→ What to do
Provide an exact copy of the lines from the beginning of the records through the line that includes "The two are", and of no others.

[Stored records]
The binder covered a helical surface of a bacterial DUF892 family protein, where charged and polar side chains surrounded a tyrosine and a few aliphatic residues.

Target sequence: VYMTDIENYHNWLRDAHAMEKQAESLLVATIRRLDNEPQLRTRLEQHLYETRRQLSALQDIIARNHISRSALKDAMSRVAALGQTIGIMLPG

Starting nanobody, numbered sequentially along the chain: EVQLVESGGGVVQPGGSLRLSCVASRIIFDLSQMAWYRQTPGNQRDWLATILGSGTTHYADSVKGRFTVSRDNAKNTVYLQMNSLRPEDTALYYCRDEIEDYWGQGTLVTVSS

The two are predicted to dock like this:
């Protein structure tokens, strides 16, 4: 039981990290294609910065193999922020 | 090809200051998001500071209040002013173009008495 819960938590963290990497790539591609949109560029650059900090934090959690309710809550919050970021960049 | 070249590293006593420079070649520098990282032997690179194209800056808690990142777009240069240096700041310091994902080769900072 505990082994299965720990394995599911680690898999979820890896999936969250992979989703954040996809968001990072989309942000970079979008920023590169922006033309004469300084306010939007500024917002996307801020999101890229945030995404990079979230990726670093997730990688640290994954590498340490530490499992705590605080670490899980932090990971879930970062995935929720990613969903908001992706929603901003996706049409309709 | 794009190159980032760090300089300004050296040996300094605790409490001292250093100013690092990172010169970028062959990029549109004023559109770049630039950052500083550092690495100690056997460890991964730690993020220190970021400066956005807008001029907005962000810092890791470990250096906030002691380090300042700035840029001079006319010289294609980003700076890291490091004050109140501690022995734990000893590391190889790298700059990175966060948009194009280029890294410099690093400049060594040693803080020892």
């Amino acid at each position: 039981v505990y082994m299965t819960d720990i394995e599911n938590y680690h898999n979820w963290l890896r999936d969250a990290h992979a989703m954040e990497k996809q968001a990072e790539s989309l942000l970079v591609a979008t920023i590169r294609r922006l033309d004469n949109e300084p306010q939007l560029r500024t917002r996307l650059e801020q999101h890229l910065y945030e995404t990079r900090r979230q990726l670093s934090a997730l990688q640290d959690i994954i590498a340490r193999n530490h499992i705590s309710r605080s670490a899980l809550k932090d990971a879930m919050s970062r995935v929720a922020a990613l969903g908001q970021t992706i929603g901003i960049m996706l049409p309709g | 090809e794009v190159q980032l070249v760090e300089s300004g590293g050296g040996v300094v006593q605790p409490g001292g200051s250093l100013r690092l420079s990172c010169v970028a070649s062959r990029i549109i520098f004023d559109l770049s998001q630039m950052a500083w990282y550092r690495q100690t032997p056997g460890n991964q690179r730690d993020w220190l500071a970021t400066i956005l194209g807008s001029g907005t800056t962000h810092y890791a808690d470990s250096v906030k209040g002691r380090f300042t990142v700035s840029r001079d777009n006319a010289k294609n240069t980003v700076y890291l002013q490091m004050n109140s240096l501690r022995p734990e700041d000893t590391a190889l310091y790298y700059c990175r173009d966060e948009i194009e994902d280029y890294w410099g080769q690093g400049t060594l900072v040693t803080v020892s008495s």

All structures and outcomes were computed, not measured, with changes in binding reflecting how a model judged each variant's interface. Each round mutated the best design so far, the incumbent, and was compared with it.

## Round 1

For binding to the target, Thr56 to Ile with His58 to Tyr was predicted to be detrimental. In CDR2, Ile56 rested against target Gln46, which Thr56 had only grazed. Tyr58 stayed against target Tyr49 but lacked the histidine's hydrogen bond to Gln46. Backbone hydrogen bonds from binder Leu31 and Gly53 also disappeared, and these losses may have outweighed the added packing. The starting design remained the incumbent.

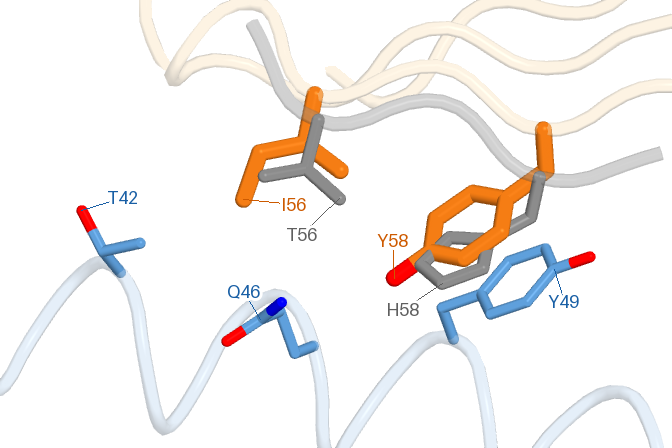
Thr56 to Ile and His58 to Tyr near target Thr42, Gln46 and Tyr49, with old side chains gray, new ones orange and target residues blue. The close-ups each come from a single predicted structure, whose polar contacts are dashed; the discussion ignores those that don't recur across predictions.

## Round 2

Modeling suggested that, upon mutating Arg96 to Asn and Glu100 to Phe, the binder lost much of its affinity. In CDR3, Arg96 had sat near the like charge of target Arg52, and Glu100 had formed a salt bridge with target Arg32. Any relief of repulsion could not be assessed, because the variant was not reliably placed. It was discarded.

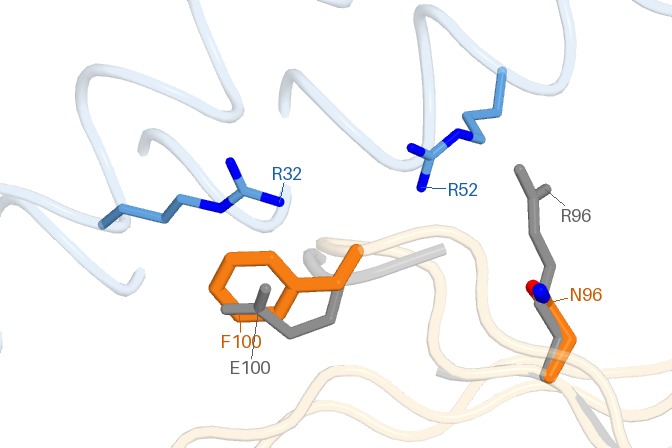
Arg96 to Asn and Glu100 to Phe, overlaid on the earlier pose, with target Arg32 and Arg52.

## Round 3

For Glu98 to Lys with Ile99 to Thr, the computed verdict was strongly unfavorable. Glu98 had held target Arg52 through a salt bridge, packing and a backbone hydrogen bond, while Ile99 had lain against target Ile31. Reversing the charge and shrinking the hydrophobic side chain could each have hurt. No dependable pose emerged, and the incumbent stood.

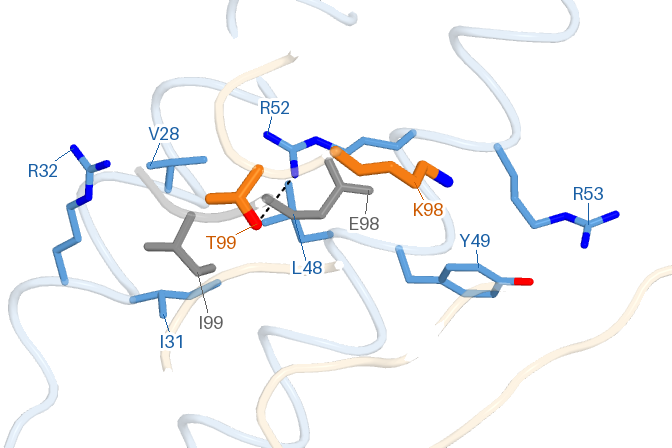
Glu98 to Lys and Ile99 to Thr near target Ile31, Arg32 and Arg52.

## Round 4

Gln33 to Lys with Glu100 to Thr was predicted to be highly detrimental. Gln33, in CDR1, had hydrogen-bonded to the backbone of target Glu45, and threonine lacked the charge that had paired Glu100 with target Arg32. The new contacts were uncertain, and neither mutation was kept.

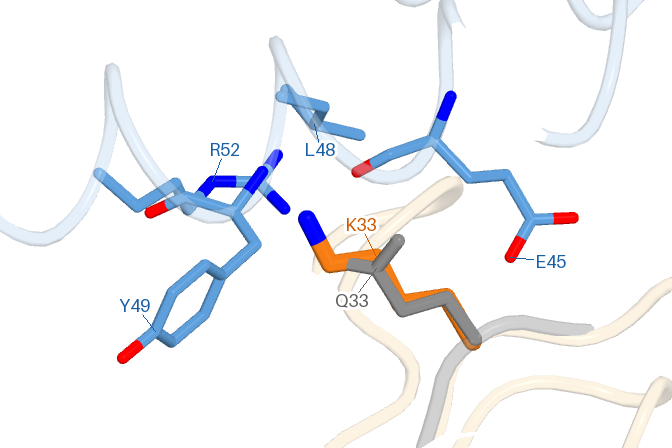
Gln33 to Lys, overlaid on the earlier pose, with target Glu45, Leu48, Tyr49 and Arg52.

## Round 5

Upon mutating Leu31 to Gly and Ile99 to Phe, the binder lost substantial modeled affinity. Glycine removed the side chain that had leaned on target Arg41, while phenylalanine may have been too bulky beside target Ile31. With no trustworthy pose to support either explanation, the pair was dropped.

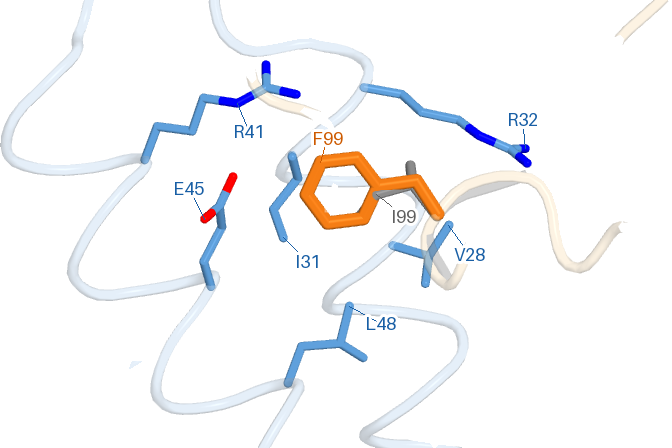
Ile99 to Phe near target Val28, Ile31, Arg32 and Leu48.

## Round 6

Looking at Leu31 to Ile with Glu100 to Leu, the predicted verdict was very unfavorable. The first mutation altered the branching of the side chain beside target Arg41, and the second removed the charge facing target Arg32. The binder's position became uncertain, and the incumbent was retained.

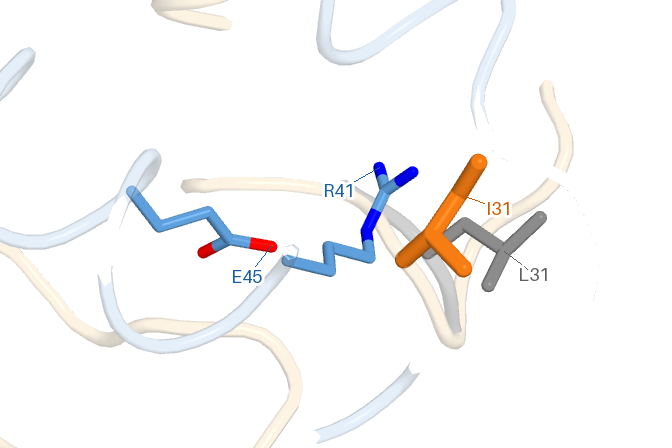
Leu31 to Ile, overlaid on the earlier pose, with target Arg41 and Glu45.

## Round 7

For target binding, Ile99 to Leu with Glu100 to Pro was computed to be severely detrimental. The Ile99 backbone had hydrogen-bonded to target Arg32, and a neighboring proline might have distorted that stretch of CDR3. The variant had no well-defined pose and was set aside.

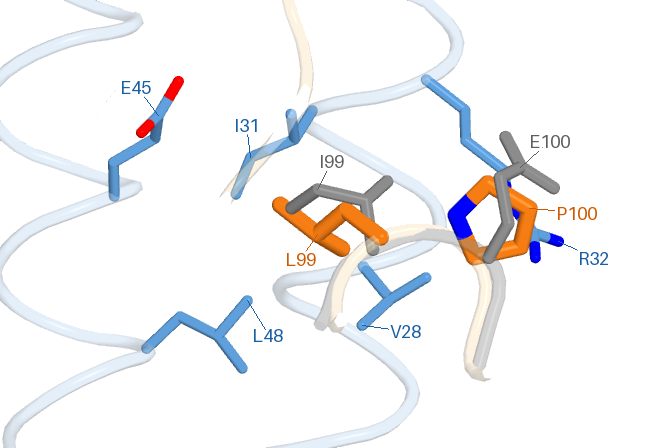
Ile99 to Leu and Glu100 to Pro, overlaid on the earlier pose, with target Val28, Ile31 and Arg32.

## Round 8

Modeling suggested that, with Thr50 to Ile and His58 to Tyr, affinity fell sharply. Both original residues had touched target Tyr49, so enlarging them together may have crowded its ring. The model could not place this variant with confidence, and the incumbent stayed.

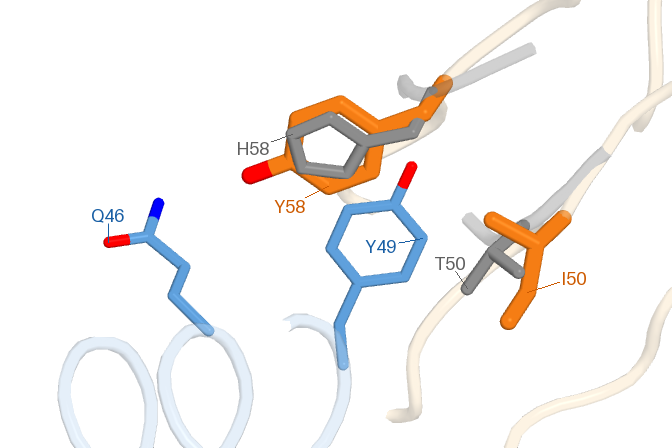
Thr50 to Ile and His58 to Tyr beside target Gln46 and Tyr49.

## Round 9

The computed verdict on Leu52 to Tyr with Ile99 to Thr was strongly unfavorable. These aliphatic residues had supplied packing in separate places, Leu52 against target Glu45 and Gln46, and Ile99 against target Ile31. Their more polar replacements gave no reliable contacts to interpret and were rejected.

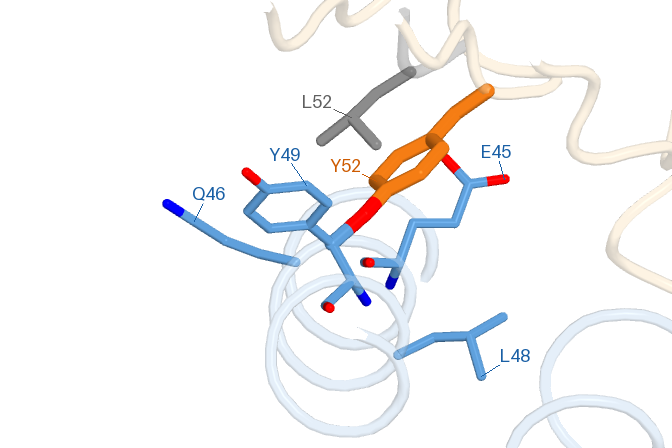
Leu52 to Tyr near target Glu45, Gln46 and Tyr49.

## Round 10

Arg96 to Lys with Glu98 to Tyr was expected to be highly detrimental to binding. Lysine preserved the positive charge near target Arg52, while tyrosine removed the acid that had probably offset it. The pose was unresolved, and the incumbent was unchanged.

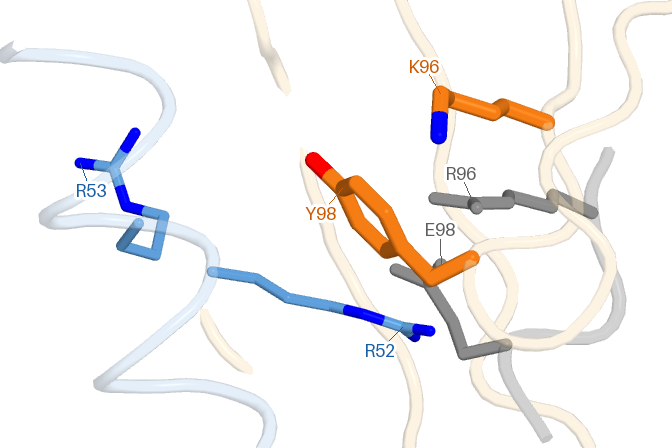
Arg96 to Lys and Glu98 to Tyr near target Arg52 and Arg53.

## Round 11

→ Answer for the task
The binder covered a helical surface of a bacterial DUF892 family protein, where charged and polar side chains surrounded a tyrosine and a few aliphatic residues.

Target sequence: VYMTDIENYHNWLRDAHAMEKQAESLLVATIRRLDNEPQLRTRLEQHLYETRRQLSALQDIIARNHISRSALKDAMSRVAALGQTIGIMLPG

Starting nanobody, numbered sequentially along the chain: EVQLVESGGGVVQPGGSLRLSCVASRIIFDLSQMAWYRQTPGNQRDWLATILGSGTTHYADSVKGRFTVSRDNAKNTVYLQMNSLRPEDTALYYCRDEIEDYWGQGTLVTVSS

The two are predicted to dock like this:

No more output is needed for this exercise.